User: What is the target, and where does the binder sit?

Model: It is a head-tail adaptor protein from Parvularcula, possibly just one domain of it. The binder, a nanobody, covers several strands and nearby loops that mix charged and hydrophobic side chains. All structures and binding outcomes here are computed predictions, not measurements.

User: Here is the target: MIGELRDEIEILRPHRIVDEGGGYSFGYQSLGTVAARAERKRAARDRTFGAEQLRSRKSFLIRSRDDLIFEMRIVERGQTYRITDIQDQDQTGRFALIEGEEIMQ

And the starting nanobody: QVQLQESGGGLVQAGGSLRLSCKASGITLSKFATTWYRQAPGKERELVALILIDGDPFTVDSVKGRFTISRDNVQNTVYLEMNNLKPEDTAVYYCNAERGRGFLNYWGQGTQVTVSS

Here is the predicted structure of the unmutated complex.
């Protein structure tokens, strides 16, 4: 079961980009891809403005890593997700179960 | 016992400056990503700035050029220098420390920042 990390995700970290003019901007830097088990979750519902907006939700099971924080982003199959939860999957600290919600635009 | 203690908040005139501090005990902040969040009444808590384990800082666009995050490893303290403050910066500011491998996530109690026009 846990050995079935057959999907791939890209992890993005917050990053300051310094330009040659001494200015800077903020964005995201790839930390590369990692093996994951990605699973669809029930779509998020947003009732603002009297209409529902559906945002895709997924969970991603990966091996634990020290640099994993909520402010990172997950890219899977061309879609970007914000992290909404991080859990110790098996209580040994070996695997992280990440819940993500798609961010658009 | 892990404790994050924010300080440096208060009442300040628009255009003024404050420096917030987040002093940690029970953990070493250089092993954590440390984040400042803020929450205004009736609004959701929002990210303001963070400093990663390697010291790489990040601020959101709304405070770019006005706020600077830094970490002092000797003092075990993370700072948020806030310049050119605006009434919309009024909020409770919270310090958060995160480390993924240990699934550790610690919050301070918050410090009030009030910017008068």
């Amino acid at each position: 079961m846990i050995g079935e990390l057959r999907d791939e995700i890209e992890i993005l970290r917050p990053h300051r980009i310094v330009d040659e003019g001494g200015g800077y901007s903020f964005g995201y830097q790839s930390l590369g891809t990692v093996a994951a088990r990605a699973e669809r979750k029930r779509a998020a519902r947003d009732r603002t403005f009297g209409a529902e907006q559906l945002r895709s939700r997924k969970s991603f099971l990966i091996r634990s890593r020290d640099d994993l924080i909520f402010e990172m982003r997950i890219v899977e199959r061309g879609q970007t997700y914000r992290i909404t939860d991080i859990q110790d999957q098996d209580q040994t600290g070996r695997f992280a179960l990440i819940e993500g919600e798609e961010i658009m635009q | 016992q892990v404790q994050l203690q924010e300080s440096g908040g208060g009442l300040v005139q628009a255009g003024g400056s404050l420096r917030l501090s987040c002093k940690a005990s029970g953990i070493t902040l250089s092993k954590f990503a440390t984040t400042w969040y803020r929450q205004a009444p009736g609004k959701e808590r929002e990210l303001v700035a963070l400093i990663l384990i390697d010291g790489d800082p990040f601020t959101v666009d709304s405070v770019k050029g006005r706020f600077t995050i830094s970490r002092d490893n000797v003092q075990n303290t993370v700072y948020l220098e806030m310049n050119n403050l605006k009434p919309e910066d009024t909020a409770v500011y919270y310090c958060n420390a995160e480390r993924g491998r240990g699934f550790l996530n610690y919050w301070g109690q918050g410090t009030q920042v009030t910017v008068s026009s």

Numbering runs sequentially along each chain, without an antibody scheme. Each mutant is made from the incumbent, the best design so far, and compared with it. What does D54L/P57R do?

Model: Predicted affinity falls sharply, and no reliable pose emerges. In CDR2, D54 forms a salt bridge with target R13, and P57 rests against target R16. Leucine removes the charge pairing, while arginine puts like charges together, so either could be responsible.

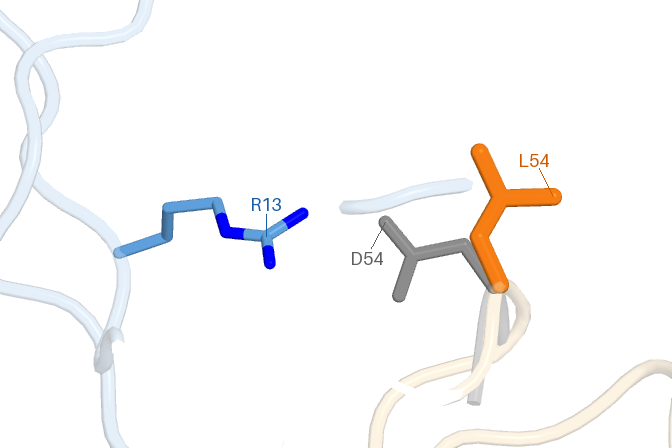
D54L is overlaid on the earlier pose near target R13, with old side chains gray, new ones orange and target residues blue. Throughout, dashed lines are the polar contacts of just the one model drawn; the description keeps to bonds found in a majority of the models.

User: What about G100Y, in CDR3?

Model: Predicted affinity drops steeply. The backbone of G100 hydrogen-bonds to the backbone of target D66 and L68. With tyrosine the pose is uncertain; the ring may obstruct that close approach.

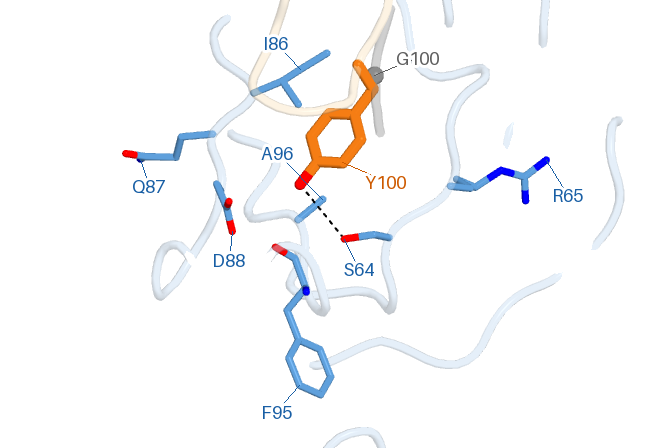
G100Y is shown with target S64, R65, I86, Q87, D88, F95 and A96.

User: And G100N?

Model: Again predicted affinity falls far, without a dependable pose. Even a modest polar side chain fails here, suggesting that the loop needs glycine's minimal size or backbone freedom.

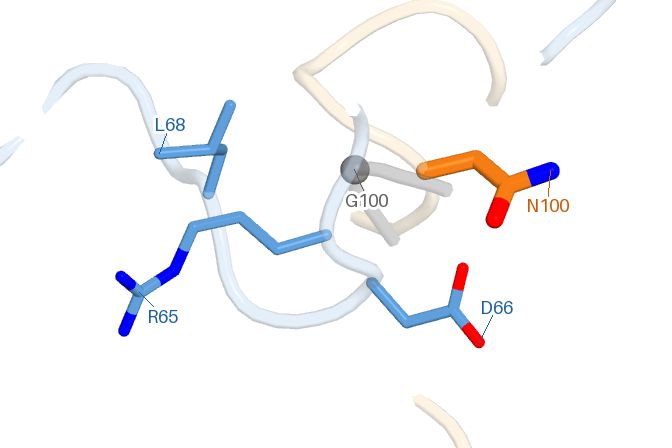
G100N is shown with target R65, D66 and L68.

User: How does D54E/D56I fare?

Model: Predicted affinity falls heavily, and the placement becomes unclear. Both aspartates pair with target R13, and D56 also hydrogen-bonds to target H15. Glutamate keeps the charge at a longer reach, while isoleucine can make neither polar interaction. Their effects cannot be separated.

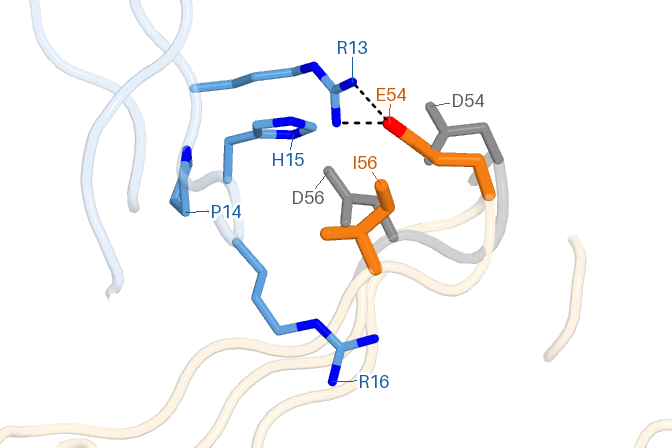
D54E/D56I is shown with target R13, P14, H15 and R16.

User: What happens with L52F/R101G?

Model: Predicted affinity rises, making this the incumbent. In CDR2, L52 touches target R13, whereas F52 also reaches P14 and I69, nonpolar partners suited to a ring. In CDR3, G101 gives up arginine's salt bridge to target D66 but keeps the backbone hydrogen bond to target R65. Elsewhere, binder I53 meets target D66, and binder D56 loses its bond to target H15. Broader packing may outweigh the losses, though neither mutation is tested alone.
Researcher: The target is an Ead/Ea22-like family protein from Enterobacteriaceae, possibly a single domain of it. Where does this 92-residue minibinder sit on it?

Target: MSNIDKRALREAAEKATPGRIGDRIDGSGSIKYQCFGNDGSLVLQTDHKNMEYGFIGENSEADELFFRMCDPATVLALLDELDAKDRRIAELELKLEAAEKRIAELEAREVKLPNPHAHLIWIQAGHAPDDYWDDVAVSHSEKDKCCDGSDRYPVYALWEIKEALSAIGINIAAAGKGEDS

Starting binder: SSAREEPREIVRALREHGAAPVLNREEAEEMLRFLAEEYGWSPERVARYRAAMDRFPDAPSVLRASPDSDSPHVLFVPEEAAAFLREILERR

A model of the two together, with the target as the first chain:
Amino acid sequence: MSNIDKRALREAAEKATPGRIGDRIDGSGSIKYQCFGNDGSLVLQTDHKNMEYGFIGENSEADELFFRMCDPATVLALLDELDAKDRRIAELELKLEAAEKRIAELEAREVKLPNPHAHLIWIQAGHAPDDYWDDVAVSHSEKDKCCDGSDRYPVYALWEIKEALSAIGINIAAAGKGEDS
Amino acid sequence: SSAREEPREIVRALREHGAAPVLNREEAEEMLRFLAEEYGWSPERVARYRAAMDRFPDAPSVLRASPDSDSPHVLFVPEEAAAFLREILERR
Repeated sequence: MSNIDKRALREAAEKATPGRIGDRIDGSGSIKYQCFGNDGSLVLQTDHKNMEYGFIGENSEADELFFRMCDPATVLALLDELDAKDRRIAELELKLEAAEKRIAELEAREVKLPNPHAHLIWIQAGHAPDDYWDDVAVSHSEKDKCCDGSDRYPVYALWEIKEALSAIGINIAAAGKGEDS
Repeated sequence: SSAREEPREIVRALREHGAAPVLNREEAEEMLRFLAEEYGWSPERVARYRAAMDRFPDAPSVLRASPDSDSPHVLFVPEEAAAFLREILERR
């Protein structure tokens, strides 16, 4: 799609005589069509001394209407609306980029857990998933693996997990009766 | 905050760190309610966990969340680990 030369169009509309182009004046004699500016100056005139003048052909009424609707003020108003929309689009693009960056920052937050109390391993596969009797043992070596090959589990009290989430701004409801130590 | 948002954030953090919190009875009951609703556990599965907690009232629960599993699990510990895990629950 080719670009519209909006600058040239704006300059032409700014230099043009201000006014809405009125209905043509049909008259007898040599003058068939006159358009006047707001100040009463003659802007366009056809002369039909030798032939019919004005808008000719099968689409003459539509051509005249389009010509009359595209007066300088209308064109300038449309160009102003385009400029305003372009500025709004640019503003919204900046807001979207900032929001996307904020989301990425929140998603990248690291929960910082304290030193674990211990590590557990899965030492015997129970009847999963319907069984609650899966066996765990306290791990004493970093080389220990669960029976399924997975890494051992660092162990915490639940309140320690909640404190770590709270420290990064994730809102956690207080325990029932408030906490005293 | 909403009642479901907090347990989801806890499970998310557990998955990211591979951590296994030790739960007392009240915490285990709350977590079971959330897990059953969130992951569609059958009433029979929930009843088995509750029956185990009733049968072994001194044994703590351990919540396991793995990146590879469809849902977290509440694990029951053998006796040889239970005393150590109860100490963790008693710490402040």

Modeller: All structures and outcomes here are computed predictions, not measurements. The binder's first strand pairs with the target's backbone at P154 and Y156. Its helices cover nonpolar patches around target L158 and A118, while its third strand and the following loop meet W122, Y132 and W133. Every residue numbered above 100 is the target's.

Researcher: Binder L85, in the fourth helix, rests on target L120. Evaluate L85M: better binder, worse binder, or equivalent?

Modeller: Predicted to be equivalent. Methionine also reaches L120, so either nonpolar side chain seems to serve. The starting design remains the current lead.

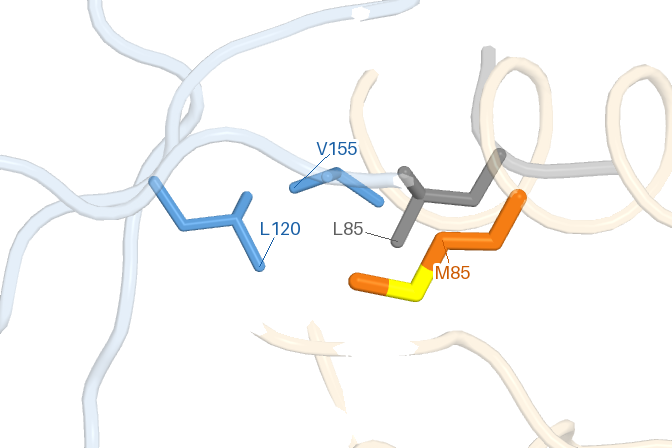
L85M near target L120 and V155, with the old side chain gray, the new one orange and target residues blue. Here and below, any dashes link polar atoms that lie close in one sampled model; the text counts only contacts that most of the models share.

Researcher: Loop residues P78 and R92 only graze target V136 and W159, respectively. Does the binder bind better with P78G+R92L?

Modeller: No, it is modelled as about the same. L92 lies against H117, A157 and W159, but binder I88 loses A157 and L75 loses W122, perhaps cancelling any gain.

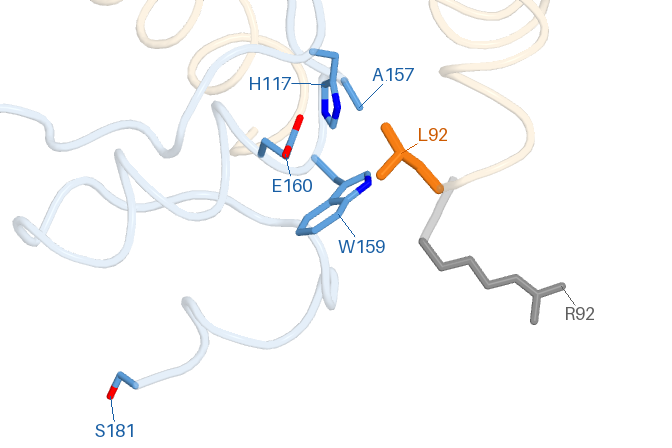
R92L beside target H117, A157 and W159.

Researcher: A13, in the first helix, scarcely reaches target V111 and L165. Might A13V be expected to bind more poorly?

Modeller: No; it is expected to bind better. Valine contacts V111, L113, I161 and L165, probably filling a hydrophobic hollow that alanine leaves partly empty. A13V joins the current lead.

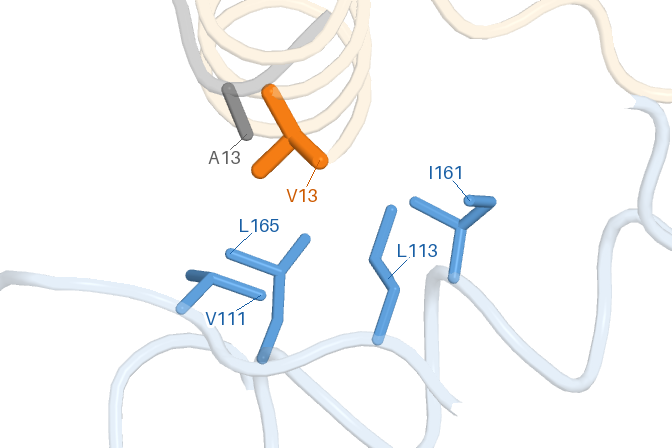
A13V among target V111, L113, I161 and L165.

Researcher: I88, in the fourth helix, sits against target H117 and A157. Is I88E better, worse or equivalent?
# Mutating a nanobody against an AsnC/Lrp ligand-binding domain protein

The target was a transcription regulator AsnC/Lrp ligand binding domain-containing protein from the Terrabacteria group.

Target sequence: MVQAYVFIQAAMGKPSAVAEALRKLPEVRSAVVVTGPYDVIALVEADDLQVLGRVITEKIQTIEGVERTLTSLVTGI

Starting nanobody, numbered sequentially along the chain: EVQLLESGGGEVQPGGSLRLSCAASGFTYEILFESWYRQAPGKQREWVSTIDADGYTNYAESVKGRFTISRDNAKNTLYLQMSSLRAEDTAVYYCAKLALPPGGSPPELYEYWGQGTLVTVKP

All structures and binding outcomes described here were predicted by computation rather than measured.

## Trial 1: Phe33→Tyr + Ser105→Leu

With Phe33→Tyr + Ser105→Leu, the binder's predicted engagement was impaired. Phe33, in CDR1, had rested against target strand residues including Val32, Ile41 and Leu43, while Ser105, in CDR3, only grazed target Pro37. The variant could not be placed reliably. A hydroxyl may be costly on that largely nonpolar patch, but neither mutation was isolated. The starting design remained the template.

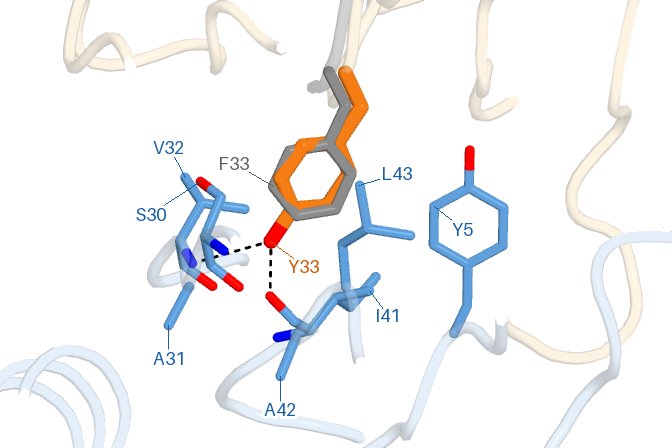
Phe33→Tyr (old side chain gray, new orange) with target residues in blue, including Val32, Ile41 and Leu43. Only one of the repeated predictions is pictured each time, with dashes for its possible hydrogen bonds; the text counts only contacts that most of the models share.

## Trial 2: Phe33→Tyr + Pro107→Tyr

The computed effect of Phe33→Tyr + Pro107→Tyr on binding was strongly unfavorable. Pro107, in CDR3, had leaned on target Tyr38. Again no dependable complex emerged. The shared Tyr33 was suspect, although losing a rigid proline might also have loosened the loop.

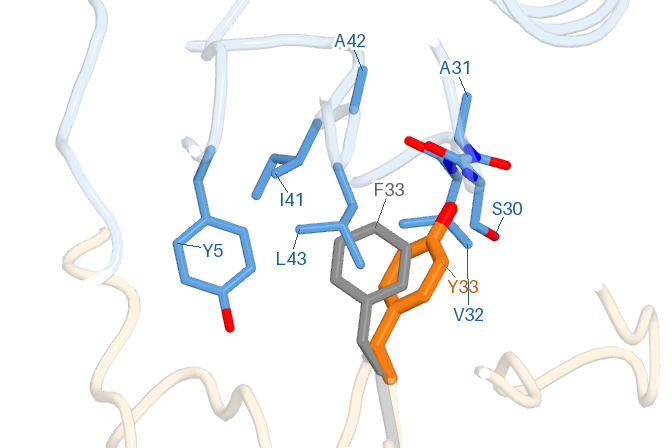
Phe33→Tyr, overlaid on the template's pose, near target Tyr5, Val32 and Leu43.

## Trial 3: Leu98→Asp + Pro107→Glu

• PROMPT
Please return all lines from the records that hold the word "incumbent".

• SOLUTION FOR THIS TASK
Numbering runs sequentially along each chain, without an antibody scheme. Each mutant is made from the incumbent, the best design so far, and compared with it. What does D54L/P57R do?
Model: Predicted affinity rises, making this the incumbent. In CDR2, L52 touches target R13, whereas F52 also reaches P14 and I69, nonpolar partners suited to a ring. In CDR3, G101 gives up arginine's salt bridge to target D66 but keeps the backbone hydrogen bond to target R65. Elsewhere, binder I53 meets target D66, and binder D56 loses its bond to target H15. Broader packing may outweigh the losses, though neither mutation is tested alone.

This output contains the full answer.